Kyle Beach in the fall of 2010, when he was a Chicago Blackhawks hopeful. Now 31, Beach plays for the Erfurt Black Dragons in Germany.
Photo by Claus Andersen/Getty Images
This past spring, Beach sued the Blackhawks, and the team hired a law firm to undertake an independent investigation. On Tuesday, the firm, Jenner & Block, published its findings.
The 107-page report presents Aldrich’s and John Doe’s versions of events in graphic detail, noting where they differed and including statements from others who knew of the encounter. Aldrich maintained that the sexual encounter was consensual. Doe claimed Aldrich threatened to short-circuit his career if he did not comply.
The parties in the lawsuit, presumably, will sort that out.
But when it came to Blackhawks management, Quenneville included, the report is unequivocal and seemingly damning.
The Jenner & Block investigators concluded that having learned of the allegations, the Blackhawks’ management brain trust resolved to…do nothing until the season ended, in order to avoid distractions and “negative publicity.”
Though the team’s own protocol dictated that its human resources department should undertake an investigation, business proceeded as usual. Shortly after the Blackhawks prevailed over the Philadelphia Flyers to win the Stanley Cup, Aldrich allegedly propositioned a 22-year-old Blackhawks intern, who rebuffed his advance.
The Blackhawks told Aldrich he could either resign with a severance payment or be subjected to an investigation. He took the money, and his name was duly engraved on the Stanley Cup trophy. He went on to serve in paid and unpaid positions with USA Hockey, the University of Notre Dame, Miami University in Ohio, and Houghton High School in Houghton, Michigan. While in Houghton, in 2013, he was arrested and pled guilty to fourth-degree criminal sexual conduct involving a minor.

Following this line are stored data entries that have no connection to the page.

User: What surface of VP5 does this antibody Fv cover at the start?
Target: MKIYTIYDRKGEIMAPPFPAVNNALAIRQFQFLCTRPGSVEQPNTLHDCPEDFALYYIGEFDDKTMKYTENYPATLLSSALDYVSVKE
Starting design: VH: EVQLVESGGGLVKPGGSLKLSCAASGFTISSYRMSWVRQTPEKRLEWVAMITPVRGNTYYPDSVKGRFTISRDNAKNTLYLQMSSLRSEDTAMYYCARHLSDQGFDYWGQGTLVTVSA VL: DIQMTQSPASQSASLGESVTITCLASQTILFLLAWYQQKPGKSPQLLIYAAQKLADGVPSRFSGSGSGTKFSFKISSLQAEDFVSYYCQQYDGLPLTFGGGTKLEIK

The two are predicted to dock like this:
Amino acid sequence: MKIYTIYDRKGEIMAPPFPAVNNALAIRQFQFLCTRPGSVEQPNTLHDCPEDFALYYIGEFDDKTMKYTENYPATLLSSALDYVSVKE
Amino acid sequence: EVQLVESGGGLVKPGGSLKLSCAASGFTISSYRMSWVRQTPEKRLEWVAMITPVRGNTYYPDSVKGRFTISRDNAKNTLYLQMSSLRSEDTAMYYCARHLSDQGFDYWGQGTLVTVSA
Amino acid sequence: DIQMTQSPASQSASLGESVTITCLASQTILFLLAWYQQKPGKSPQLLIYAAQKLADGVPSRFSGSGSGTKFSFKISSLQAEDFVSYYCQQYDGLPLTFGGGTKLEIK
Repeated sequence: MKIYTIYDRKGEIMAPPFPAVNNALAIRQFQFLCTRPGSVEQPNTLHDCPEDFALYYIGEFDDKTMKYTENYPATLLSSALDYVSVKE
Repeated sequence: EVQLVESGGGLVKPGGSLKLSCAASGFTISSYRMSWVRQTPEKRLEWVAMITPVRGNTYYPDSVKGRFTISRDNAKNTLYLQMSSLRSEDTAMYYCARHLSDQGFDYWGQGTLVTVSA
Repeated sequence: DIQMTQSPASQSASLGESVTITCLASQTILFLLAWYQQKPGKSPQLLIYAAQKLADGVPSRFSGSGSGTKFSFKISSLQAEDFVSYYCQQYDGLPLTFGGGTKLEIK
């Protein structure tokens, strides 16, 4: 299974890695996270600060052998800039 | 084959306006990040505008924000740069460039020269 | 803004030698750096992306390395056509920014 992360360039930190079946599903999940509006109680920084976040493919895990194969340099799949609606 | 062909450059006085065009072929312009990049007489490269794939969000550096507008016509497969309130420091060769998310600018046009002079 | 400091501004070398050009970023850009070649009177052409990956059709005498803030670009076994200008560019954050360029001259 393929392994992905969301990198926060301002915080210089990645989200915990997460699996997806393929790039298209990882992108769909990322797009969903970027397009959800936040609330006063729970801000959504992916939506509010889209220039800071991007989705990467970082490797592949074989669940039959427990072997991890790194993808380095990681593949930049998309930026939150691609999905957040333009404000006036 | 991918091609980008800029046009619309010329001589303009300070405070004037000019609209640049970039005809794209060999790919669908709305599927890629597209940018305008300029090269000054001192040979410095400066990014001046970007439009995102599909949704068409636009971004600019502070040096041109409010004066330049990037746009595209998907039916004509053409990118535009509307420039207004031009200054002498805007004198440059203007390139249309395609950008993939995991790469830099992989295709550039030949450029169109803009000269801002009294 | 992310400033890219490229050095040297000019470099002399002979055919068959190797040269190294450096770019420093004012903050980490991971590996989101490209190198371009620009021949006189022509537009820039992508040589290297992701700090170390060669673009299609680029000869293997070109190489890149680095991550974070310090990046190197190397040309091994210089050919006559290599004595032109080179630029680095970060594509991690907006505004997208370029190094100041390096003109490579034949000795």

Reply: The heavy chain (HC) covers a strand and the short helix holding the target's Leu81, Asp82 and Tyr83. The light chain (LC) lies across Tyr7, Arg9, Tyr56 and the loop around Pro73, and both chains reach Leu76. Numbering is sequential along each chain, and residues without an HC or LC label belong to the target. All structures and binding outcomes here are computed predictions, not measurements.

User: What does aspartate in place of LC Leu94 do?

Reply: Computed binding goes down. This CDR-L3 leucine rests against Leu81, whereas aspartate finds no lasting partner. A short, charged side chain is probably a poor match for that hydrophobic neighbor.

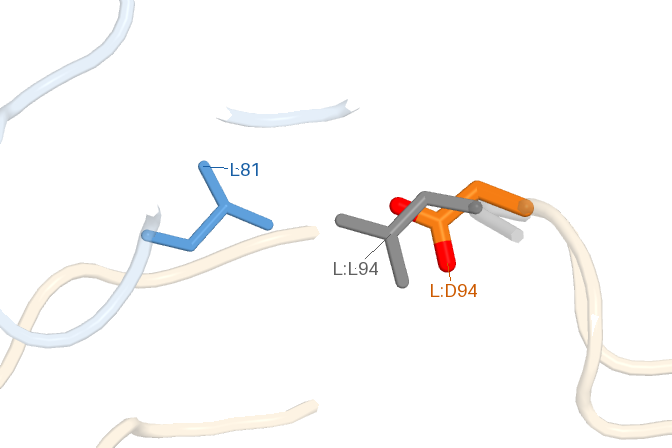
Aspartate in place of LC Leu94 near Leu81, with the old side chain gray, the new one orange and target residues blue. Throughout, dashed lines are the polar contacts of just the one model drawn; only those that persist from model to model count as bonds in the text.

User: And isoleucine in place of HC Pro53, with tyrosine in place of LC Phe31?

Following the release of the Jenner & Block report on Wednesday, two high-ranking Blackhawks officials who were with the team in 2010 departed: General manager Stan Bowman resigned; senior director of hockey operations Al MacIsaac was fired. According to NHL.com, the league fined the team $2 million for flubbing the investigation – what league commissioner Gary Bettman called “inadequate internal procedures and insufficient and untimely response in the handling of matters.”
Quenneville, meanwhile, has had very little to say about the incident.
Chicago fired him in 2018 after a decade with the team, and Florida signed him to a six-year contract the following year. After last night’s game against the Bruins, Quenneville did not meet with the media as is customary.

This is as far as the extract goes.